Antarctica's Pine Island Glacier is one of the most closely watched pieces of ice on Earth.

For years, scientists have tracked as chunks of the glacier have broken off, an awe-inspiring event known as "calving" that happens naturally. But it's happening more often at the Pine Island Glacier, also known as PIG, and it's got glaciologists worried that climate change is to blame.

"The calving events at Pine Island Glacier are coming more frequently than they used to," said glaciologist Adrian Luckman from Swansea University in the U.K. in an email.

Glaciologists have raised alarm that a massive new iceberg, designated B-49, may be a result of melting caused by relatively warm water eating away at the ice that surrounds the frozen continent.

B-49 is one of two large icebergs now floating away from Antarctica. It broke away from PIG last week, while the other, a trillion-ton behemoth dubbed A-68, broke away from the Larsen C Ice Shelf, on the east coast of the Antarctic Peninsula, in 2017, scientists say.

But iceberg A-68, unlike B-49, is probably not a result of a warming climate, said Luckman and other glaciologists.

Iceberg B-49 covers 40 square miles, while the many smaller icebergs that also broke free on Feb. 9 cover another 80 square miles.

An international scientific team has just completed its first major field season on the giant Thwaites Glacier, about 200 miles from Pine Island Glacier, beside the Amundsen Sea in West Antarctica.

They are trying to learn why glaciers in the region are melting.

"This is a place where we know the ice shelves are thinning quite fast," said glaciologist Helen Amanda Fricker from the Scripps Institution of Oceanography in San Diego. "It has been identified as an area that is changing rapidly."

Satellite photographs show Thwaites Glacier and PIG have started flowing faster in recent years, while their edges of floating ice have pulled back toward the land.

"The increased frequency of calving seems to be related to the thinning of the ice tongue," Luckman said. "This is probably caused by the incursion of warmer waters into the area, which may be related to climate change."

Glaciers in West Antarctica like the Thwaites and PIG worry scientists because their melting could eventually expose inland glaciers and even more ice, causing a drastic rise in sea levels.

Some recent scientific models predict that Antarctica's melting alone could cause sea levels to rise by almost 2 feet by 2100.

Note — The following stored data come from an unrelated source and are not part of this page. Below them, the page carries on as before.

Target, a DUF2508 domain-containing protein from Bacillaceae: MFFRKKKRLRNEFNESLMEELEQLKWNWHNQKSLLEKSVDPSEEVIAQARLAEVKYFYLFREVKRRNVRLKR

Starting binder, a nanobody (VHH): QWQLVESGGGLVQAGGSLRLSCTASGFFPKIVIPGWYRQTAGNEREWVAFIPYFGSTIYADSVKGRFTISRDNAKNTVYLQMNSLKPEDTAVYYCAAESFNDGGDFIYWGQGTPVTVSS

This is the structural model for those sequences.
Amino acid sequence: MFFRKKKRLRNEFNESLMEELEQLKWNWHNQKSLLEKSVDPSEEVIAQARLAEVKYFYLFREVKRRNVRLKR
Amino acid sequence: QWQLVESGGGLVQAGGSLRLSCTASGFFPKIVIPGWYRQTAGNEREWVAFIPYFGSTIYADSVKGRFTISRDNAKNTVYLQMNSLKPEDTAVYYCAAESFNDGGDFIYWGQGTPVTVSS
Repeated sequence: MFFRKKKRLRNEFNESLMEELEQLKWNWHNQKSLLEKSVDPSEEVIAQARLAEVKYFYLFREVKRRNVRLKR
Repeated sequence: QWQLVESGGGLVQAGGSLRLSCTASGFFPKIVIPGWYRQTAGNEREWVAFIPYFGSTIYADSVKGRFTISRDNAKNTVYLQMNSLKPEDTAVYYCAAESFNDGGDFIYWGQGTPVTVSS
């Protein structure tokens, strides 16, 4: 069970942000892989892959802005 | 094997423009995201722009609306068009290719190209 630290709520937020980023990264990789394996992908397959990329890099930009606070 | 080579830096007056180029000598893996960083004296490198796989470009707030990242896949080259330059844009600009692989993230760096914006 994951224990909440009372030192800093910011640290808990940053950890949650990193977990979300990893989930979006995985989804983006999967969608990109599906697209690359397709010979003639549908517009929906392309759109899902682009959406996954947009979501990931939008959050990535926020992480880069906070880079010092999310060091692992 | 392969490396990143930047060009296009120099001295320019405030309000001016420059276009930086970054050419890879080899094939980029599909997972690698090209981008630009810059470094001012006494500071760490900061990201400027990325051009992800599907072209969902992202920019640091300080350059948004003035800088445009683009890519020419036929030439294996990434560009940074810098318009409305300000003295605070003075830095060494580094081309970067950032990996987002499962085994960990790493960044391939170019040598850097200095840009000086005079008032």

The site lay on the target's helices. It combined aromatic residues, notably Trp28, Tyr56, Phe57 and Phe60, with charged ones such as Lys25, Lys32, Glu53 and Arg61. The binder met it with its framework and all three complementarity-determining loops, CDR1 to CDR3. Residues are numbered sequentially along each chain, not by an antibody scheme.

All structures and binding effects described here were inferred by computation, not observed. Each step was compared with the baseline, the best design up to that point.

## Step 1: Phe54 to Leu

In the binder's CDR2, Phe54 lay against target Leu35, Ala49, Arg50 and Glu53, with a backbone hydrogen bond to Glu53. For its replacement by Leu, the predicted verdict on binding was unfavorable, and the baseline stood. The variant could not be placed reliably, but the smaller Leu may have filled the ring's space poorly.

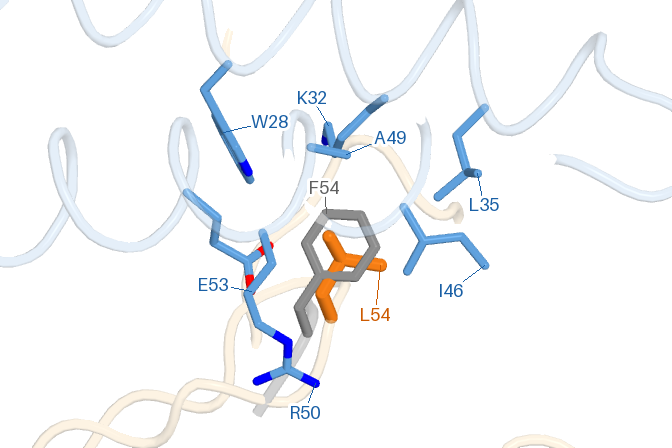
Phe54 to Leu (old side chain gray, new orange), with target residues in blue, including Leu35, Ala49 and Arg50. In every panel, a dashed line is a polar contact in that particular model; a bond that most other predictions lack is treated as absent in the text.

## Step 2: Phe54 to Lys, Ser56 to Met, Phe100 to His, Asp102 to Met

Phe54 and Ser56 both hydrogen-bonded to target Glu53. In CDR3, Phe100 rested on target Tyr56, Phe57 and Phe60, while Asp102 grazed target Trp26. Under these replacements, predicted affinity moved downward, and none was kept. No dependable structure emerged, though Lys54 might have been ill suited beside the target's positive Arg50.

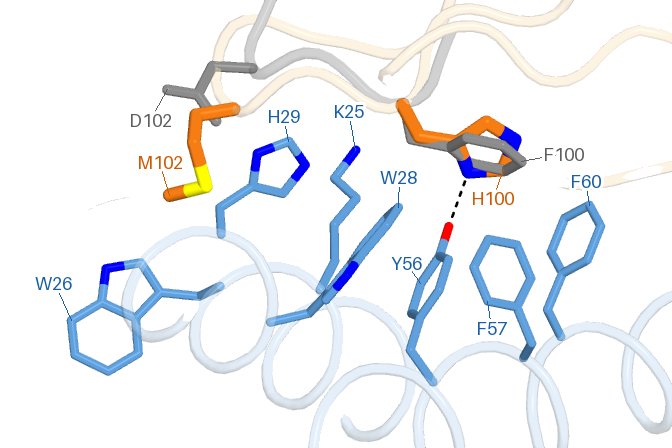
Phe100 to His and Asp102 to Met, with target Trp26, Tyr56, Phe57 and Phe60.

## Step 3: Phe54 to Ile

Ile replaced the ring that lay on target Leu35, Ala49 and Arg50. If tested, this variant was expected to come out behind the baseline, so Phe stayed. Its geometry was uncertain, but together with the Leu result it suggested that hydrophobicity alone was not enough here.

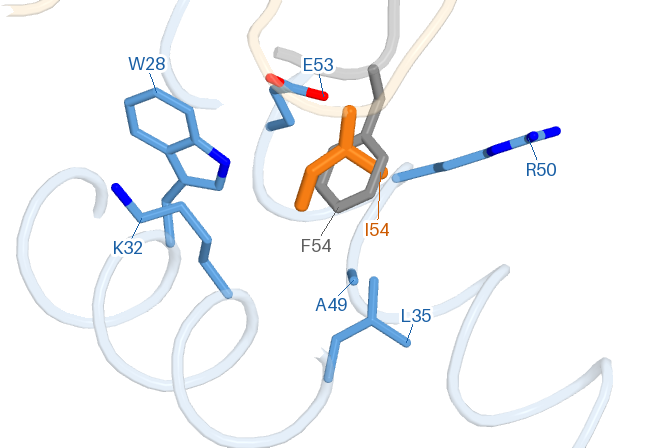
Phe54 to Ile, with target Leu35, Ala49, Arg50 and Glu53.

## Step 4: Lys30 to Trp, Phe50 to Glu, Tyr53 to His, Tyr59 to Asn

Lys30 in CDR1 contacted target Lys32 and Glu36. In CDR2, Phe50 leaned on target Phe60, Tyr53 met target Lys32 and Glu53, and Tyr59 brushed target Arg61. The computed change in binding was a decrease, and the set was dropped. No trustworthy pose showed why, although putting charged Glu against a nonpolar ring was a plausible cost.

Iceberg A-68, which covers more than 2,000 square miles, recently left Antarctica's Weddell Sea, heading for the Southern Ocean.

Several research ships have since tried to study the pristine seabed it covered for thousands of years, but the floating ice in the Weddell Sea has been too heavy for them to get there.

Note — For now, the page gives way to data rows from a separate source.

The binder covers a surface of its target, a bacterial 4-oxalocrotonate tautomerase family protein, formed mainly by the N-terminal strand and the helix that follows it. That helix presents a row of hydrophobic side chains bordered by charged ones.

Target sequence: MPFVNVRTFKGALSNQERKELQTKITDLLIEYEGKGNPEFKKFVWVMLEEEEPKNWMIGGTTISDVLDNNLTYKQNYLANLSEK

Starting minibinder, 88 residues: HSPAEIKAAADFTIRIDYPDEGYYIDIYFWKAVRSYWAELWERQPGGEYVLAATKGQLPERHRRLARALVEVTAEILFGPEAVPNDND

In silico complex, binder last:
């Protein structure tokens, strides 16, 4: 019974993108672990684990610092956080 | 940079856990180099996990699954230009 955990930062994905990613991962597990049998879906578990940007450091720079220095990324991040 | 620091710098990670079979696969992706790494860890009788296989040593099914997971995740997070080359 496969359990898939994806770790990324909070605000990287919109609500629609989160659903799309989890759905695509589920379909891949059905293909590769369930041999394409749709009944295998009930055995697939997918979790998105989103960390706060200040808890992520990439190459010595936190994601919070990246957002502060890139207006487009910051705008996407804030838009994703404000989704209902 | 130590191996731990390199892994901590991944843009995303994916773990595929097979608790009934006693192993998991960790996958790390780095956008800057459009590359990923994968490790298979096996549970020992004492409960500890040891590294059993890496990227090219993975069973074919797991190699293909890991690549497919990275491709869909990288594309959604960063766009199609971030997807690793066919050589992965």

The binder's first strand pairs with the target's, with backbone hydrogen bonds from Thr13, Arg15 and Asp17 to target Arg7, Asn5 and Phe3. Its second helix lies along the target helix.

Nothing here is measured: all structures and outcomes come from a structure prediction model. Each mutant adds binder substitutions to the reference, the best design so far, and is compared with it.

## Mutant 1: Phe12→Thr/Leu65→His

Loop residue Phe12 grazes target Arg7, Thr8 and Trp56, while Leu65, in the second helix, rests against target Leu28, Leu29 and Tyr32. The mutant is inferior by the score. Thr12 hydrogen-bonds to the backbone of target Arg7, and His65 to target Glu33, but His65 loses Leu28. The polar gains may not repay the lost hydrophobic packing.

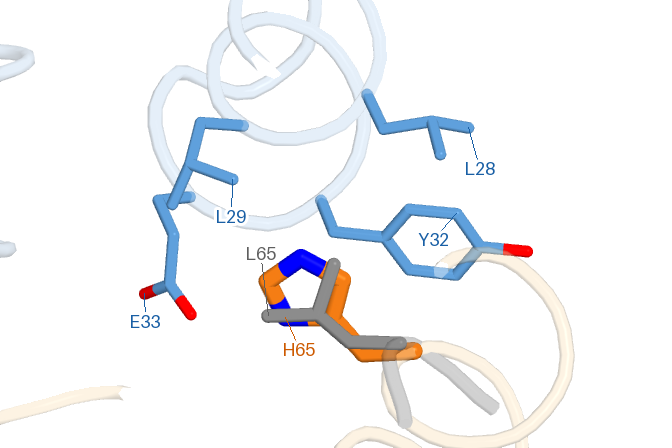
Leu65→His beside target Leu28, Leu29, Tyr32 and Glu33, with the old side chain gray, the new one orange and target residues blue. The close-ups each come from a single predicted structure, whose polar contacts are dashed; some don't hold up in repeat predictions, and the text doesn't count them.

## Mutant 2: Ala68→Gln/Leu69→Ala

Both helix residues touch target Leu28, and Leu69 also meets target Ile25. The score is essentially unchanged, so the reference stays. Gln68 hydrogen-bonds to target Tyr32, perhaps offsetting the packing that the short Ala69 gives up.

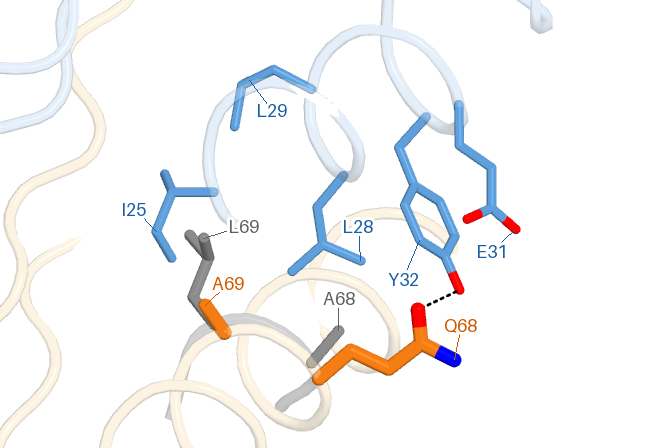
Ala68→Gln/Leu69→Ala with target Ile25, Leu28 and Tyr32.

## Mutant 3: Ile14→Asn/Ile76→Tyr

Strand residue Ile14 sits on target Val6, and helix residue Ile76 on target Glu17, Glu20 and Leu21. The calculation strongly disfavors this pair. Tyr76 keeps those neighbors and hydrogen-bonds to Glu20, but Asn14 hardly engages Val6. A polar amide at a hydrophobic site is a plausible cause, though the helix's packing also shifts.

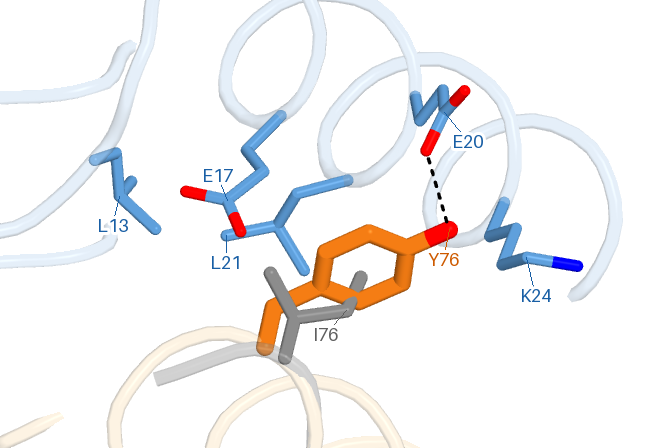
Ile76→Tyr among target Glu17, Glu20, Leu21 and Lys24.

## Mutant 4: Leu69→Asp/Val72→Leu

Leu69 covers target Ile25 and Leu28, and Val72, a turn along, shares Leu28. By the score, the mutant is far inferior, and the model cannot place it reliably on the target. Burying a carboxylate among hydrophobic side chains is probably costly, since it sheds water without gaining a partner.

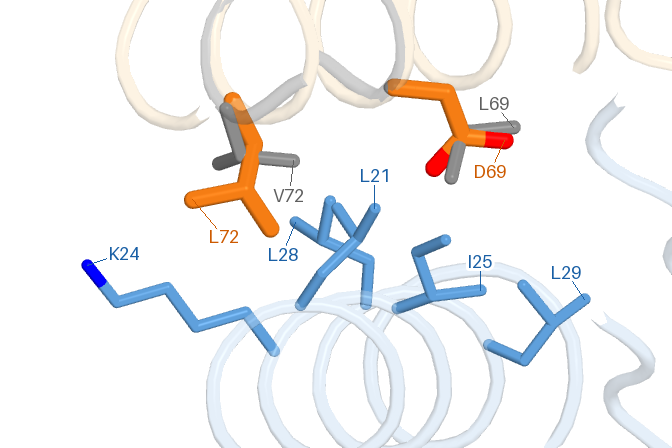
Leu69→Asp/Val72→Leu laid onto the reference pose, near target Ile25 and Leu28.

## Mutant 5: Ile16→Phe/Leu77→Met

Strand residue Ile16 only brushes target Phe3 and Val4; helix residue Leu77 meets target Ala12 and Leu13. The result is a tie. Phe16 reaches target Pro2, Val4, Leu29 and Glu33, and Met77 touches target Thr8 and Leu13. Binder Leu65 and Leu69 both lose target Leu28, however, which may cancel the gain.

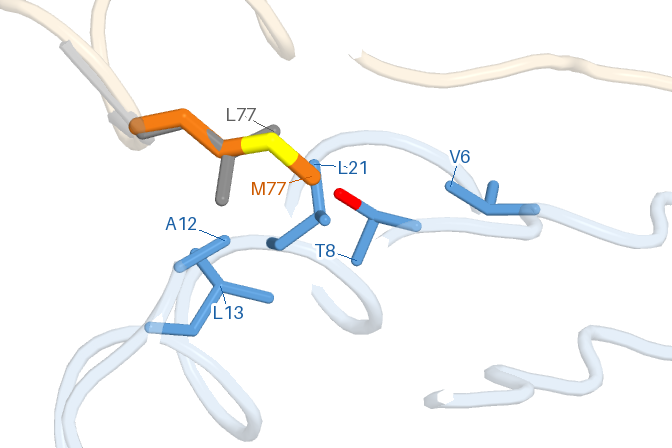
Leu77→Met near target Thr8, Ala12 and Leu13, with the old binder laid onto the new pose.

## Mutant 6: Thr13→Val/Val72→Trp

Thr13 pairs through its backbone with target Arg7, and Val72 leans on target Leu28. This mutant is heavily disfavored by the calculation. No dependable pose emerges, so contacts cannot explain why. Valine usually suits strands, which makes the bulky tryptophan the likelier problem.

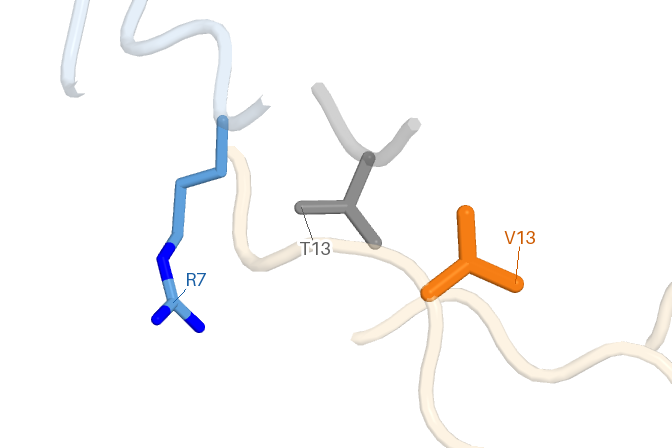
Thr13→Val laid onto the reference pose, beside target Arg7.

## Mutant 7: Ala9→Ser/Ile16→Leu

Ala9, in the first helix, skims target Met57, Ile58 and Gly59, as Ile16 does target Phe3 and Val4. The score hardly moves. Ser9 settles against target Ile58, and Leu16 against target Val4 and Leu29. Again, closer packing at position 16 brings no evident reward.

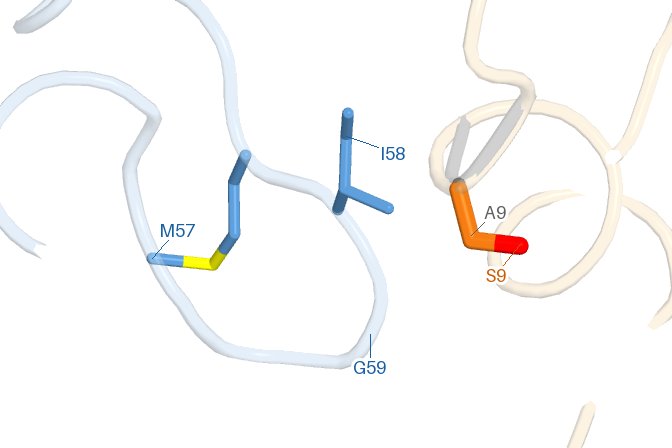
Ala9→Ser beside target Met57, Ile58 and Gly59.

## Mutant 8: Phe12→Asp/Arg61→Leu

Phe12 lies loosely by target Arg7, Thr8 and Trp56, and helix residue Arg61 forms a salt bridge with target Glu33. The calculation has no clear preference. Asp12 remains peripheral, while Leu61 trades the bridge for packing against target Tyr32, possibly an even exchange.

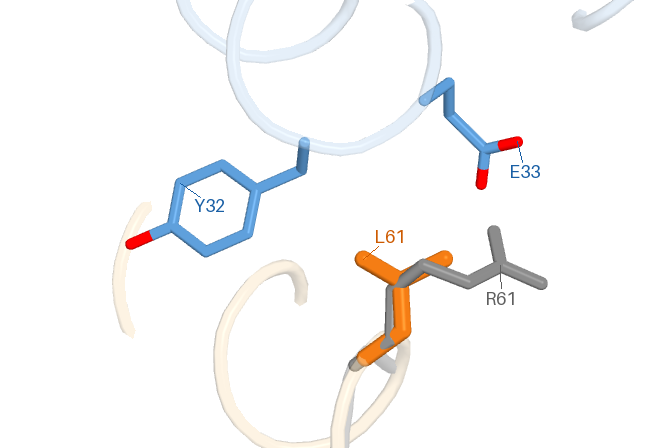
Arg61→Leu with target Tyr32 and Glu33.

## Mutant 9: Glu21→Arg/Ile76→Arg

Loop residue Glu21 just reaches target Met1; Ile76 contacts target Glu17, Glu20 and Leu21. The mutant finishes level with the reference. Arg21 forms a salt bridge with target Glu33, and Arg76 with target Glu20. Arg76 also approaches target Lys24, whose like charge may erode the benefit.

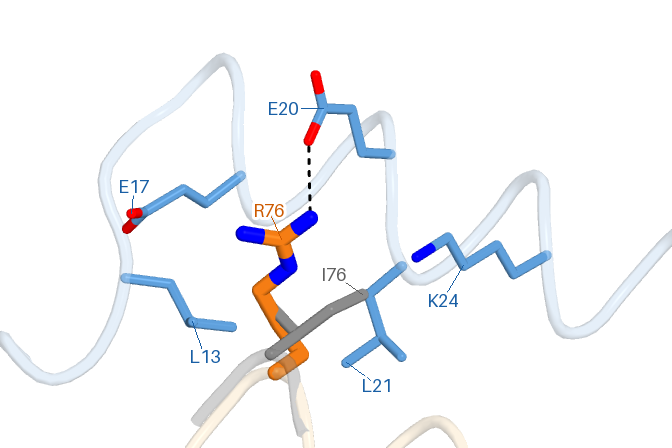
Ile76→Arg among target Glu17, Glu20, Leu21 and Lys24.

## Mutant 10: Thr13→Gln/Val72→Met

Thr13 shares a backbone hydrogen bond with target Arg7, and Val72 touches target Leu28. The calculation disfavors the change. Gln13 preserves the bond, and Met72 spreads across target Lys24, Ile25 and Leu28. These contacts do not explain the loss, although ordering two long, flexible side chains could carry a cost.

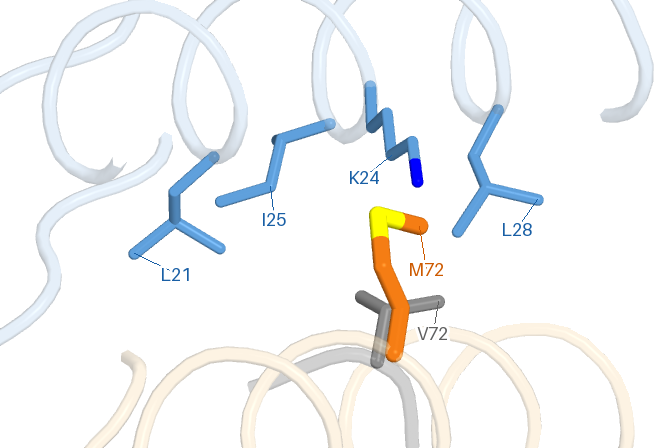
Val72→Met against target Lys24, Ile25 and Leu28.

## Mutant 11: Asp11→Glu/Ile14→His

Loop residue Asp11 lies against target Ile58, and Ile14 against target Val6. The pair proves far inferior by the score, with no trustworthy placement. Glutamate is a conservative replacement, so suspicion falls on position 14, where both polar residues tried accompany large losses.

While many icebergs break off from the normal processes of Antarctica's coastal glaciers flowing into the sea, Luckman said the changes in the west of Antarctica appear to be caused by a warming climate.

"Taken as a whole, the generalized retreat of ice shelves along the Antarctic Peninsula, and especially the thinning elsewhere such as at Thwaites Glacier, shows clearly that climate change is causing accelerating mass loss from Antarctica to the oceans," he said.